Again, his interaction with “his” Batman, voiced here by Kevin Conroy, is the foundation on which the character’s personality is built. This Batman is a haunted, brooding vigilante, who prides himself on being able to escape any situation, deduce any crime, and guarding his city with his life. Hamill responds with a Joker that treats Batman as a counterpart, the yin to his yang, and enjoys trying to get him to laugh once in a while. The superb episode “The Man Who Killed Batman”, where a low level mobster is thought to have murdered The Dark Knight, features a comedy funeral for Conroy’s character, with a darkly hilarious eulogy by The Joker:
Dear friends…Today is the day that the clown cried. And he cries not for the passing of one man, but for the death of a dream. The dream that he would someday taste the ultimate victory over his hated enemy. For it was the Batman who made me the happy soul I am today.
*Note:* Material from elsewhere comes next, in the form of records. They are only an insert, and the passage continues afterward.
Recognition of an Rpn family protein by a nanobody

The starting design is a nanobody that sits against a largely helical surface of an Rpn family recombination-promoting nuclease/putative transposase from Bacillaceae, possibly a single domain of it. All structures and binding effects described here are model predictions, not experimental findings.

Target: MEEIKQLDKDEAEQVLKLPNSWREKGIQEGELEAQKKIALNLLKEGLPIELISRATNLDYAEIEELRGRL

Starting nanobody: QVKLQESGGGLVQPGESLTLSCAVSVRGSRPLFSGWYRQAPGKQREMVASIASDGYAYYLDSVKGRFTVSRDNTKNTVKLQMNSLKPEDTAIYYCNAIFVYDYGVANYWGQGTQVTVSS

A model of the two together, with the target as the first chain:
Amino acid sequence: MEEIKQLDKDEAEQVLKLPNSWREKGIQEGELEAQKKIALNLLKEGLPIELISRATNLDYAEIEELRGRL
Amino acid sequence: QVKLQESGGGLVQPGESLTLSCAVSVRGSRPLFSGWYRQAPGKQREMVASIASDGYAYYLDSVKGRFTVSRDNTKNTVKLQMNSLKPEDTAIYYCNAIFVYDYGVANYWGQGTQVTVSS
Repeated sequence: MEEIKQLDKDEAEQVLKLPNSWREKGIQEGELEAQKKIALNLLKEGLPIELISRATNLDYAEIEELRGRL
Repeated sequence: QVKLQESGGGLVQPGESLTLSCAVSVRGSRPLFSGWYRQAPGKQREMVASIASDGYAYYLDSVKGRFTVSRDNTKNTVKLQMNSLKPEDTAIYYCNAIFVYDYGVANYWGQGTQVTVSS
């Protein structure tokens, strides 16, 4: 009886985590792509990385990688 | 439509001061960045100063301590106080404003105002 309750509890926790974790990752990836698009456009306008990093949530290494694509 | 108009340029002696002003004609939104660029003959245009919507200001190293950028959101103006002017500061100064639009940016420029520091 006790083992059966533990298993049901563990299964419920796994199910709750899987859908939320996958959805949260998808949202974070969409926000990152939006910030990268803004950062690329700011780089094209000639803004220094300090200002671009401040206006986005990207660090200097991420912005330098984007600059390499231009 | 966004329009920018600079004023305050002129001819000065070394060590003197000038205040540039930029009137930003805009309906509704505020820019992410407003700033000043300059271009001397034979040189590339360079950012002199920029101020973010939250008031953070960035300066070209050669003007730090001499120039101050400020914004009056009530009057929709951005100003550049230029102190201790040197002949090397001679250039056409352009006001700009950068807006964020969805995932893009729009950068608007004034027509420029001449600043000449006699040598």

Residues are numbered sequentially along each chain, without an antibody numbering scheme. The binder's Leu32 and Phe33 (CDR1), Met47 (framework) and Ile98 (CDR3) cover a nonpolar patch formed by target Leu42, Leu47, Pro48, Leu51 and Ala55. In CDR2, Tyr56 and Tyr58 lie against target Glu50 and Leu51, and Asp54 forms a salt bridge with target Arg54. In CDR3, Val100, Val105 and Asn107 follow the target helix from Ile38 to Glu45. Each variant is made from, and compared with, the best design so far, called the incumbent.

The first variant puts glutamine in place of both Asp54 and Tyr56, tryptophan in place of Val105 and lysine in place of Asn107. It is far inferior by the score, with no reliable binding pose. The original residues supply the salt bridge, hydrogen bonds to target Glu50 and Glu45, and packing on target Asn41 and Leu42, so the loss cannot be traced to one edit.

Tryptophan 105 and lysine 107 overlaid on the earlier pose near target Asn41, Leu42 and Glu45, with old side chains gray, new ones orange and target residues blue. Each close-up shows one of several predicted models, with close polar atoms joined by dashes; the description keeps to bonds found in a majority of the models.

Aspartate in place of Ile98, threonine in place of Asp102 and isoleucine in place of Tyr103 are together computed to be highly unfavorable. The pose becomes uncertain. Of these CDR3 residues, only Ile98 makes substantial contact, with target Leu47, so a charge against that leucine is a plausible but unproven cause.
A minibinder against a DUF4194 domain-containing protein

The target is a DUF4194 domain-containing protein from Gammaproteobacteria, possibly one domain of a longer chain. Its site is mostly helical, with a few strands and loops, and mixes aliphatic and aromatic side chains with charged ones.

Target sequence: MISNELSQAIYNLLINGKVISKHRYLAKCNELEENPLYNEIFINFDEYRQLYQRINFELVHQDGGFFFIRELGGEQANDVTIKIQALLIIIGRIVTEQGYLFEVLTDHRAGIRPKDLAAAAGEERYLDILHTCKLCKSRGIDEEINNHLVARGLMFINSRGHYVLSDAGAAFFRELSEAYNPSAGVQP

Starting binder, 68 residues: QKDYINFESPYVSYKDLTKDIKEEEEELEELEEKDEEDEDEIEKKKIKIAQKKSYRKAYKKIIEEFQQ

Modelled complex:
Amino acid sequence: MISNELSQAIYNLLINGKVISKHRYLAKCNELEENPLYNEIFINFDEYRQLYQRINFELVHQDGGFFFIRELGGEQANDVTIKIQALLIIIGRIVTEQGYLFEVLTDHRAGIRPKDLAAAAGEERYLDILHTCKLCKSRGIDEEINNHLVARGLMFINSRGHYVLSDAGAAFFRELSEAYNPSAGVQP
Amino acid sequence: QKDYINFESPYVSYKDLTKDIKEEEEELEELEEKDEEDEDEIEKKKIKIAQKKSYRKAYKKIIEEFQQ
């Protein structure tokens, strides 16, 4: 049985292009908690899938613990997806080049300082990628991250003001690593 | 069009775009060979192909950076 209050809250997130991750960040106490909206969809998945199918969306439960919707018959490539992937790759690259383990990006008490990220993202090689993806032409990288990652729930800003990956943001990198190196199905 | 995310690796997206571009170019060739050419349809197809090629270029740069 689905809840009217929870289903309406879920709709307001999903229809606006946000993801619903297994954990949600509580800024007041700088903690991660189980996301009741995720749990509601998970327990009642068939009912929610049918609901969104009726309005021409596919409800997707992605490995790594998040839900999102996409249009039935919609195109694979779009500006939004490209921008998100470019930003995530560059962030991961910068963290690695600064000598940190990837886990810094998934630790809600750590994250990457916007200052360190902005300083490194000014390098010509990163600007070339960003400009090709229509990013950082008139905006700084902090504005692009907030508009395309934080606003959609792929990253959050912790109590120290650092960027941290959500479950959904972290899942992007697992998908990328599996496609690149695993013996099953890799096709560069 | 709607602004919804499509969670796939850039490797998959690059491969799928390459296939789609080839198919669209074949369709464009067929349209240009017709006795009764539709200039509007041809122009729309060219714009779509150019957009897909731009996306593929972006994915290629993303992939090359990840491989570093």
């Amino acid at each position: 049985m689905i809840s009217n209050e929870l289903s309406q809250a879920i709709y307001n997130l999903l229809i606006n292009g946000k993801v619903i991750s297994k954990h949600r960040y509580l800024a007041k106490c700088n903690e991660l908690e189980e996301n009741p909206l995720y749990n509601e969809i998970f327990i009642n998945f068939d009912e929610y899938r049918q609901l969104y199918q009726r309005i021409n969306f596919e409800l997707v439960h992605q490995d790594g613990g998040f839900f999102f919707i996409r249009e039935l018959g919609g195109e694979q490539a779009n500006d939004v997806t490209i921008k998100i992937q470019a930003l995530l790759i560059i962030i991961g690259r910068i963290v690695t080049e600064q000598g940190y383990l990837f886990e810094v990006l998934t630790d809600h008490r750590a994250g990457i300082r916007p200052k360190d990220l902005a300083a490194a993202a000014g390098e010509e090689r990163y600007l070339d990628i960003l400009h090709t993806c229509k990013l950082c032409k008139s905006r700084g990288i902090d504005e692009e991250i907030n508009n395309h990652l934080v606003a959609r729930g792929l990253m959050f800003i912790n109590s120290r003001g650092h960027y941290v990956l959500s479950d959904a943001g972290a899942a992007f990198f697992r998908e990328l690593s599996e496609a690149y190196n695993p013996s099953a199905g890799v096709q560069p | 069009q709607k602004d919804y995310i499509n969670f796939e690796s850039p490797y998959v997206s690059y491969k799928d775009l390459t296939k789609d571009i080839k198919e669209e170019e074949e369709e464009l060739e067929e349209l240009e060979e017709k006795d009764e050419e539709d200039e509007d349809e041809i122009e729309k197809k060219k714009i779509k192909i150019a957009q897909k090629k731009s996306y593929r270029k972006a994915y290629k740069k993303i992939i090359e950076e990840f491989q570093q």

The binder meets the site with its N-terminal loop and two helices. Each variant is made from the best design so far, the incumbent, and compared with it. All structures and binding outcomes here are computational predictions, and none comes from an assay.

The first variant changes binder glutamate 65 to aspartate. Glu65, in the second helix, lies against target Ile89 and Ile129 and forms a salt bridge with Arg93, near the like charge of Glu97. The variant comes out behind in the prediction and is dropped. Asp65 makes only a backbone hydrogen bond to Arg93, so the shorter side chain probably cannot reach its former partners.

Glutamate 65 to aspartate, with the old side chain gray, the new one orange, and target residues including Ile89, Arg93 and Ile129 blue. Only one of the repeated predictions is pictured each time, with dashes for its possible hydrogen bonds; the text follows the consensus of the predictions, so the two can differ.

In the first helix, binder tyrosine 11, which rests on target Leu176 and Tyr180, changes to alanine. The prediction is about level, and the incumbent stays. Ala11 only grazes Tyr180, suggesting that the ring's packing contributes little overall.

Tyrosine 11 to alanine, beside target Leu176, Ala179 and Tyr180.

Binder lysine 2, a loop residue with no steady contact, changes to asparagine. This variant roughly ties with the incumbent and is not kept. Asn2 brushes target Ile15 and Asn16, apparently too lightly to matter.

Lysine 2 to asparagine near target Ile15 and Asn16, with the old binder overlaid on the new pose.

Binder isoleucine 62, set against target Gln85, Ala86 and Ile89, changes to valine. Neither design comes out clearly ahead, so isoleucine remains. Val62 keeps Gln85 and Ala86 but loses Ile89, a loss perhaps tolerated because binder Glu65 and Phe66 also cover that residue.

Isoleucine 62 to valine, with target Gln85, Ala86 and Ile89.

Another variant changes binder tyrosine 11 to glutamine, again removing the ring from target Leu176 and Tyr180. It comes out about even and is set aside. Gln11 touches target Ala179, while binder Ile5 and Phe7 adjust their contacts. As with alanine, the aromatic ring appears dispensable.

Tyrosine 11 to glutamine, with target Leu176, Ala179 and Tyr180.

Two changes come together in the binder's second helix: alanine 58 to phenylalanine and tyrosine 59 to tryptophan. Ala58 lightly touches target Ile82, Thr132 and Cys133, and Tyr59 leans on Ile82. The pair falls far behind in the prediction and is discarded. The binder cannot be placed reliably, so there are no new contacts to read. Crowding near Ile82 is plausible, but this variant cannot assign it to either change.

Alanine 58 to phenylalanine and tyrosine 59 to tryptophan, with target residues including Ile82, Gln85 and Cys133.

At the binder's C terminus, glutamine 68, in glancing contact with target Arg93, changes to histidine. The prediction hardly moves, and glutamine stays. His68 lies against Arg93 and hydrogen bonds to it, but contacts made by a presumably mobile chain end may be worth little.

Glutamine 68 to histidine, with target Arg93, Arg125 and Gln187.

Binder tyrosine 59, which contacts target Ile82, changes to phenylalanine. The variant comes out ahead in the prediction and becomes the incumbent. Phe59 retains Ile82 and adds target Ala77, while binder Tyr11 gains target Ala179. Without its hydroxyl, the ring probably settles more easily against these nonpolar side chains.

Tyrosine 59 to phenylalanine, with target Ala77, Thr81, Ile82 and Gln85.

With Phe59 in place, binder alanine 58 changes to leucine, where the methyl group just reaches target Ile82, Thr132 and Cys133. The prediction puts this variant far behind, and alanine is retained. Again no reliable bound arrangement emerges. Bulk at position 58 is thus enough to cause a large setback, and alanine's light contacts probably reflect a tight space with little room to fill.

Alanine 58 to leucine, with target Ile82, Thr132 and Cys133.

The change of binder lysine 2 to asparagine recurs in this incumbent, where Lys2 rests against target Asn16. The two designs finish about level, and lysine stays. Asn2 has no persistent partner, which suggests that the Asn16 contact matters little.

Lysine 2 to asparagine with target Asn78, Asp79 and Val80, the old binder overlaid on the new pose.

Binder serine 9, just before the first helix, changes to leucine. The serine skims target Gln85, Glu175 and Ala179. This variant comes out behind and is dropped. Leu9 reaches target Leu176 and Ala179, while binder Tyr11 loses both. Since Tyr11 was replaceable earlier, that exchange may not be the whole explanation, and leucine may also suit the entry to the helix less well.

How I agonized over the perfect way to thank him for that. Perhaps with a cyanide pie in the face. Or an exploding whoopee cushion playfully planted in the Batmobile. But those dreams were dashed by the weasely little gunsel sitting there in our midst. The cowardly insignificant ganef who probably got lucky when Batman slipped on the slime trail this loser left behind him. This mound of diseased hyena filth who’s not fit to lick the dirt from my spats!… But I digress. The time for sorrow has passed. It’s time to look ahead to a future filled with smiles. And I’ll be smiling again just as soon as we take that man there and slap him in that box there, and roll him into that vat of acid there!
Hamill’s work was so strong, that when it came to voice actors for Rocksteady’s video games based around Batman, there was only one natural choice. Hamill’s lines are delivered so precisely and in keeping with the slightly more demonic tone of this Joker, that it’s easy to see why he’s generally considered to stand alongside his cinematic brethren.
It’s therefore safe to say that Leto has a lot to live up to, but if he puts his own spin on the character, maybe turning that backlash that arrived after the first pictures of him into smiles on the faces of all those who doubted him. If he fails, it won’t kill his career, but it will hurt it. Really, really bad.